_Records to process_.
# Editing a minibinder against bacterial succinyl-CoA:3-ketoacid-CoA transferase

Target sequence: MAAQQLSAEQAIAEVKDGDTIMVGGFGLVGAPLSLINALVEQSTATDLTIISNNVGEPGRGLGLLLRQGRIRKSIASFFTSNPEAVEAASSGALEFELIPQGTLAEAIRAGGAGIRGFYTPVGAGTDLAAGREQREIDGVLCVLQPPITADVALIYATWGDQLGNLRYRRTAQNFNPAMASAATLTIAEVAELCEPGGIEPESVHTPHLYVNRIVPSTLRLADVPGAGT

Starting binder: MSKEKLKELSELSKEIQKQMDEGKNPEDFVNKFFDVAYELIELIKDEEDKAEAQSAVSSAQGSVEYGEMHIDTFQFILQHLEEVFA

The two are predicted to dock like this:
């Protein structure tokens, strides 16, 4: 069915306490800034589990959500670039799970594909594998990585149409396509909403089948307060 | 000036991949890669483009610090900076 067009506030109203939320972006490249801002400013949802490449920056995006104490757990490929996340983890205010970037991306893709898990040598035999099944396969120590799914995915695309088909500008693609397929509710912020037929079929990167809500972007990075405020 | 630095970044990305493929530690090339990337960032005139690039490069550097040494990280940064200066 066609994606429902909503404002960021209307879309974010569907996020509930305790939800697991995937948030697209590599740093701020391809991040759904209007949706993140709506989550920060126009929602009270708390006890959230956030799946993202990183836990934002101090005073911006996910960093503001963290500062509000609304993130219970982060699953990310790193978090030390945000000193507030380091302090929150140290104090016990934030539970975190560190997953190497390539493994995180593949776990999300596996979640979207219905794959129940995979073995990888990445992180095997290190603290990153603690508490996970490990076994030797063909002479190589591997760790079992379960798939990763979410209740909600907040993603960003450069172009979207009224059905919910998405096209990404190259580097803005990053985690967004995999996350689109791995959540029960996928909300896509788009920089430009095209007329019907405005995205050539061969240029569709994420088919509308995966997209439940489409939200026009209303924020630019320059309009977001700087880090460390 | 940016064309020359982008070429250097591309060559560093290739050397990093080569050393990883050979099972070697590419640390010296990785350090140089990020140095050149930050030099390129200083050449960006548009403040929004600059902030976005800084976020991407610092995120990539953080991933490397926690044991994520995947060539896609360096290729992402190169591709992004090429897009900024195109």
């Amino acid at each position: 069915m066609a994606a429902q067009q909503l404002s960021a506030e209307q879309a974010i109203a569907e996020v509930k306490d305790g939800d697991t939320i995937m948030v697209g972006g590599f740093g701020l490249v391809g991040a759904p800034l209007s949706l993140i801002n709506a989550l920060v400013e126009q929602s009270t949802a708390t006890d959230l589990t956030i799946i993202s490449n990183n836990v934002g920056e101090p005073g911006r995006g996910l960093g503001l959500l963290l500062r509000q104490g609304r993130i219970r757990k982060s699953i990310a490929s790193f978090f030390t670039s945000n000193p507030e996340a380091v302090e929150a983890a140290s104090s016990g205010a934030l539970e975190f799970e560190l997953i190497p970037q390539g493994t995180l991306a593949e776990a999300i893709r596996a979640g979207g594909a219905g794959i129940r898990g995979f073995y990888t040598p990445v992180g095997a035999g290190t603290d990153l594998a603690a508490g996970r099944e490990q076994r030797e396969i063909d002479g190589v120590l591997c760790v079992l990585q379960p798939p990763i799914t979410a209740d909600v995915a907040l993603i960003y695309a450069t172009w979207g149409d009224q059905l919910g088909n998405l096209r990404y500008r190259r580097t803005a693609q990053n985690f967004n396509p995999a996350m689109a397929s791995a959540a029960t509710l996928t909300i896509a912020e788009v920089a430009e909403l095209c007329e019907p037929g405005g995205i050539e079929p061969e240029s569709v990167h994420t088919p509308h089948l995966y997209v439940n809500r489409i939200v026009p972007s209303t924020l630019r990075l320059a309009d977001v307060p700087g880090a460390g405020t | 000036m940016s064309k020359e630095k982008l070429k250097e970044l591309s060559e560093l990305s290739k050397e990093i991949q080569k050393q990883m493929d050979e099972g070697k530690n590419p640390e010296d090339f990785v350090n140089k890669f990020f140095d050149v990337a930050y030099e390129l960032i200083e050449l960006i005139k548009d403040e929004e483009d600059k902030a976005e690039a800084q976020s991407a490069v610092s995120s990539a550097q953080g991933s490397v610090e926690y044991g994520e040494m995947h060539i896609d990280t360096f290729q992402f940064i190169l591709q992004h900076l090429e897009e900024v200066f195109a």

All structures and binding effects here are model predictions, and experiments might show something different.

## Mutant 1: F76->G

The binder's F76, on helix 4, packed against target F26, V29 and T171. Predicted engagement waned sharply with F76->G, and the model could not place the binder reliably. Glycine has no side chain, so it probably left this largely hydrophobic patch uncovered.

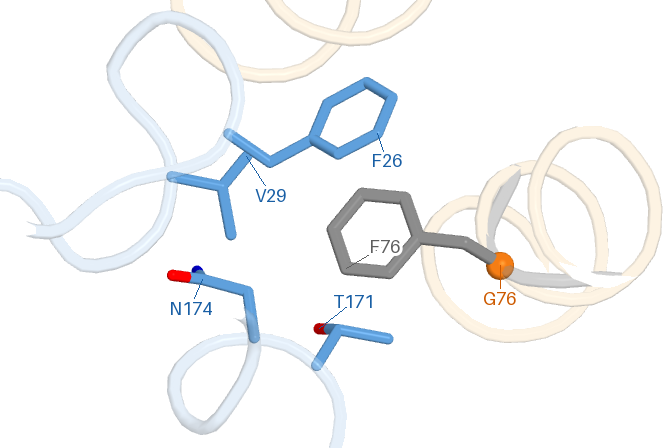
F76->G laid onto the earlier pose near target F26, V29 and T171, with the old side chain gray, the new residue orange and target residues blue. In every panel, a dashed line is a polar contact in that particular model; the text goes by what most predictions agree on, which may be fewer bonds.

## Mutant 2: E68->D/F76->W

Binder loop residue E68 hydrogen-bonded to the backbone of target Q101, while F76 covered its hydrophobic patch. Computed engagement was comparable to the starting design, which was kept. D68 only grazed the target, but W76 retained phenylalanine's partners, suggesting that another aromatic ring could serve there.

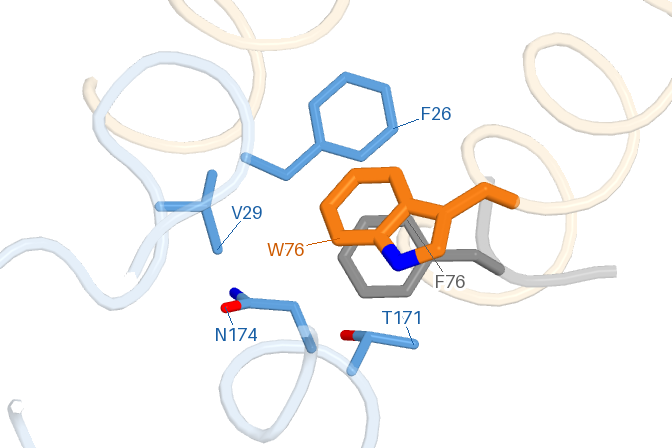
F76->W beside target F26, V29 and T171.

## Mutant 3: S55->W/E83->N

_What the task requires_. Exactly as written, set down the lines from the line holding "All structures and" to the last line of the data, both ends included, pictures excluded.

_Exercise result_.
All structures and binding effects here are model predictions, and experiments might show something different.

## Mutant 1: F76->G

The binder's F76, on helix 4, packed against target F26, V29 and T171. Predicted engagement waned sharply with F76->G, and the model could not place the binder reliably. Glycine has no side chain, so it probably left this largely hydrophobic patch uncovered.

F76->G laid onto the earlier pose near target F26, V29 and T171, with the old side chain gray, the new residue orange and target residues blue. In every panel, a dashed line is a polar contact in that particular model; the text goes by what most predictions agree on, which may be fewer bonds.

## Mutant 2: E68->D/F76->W

Binder loop residue E68 hydrogen-bonded to the backbone of target Q101, while F76 covered its hydrophobic patch. Computed engagement was comparable to the starting design, which was kept. D68 only grazed the target, but W76 retained phenylalanine's partners, suggesting that another aromatic ring could serve there.

F76->W beside target F26, V29 and T171.

## Mutant 3: S55->W/E83->N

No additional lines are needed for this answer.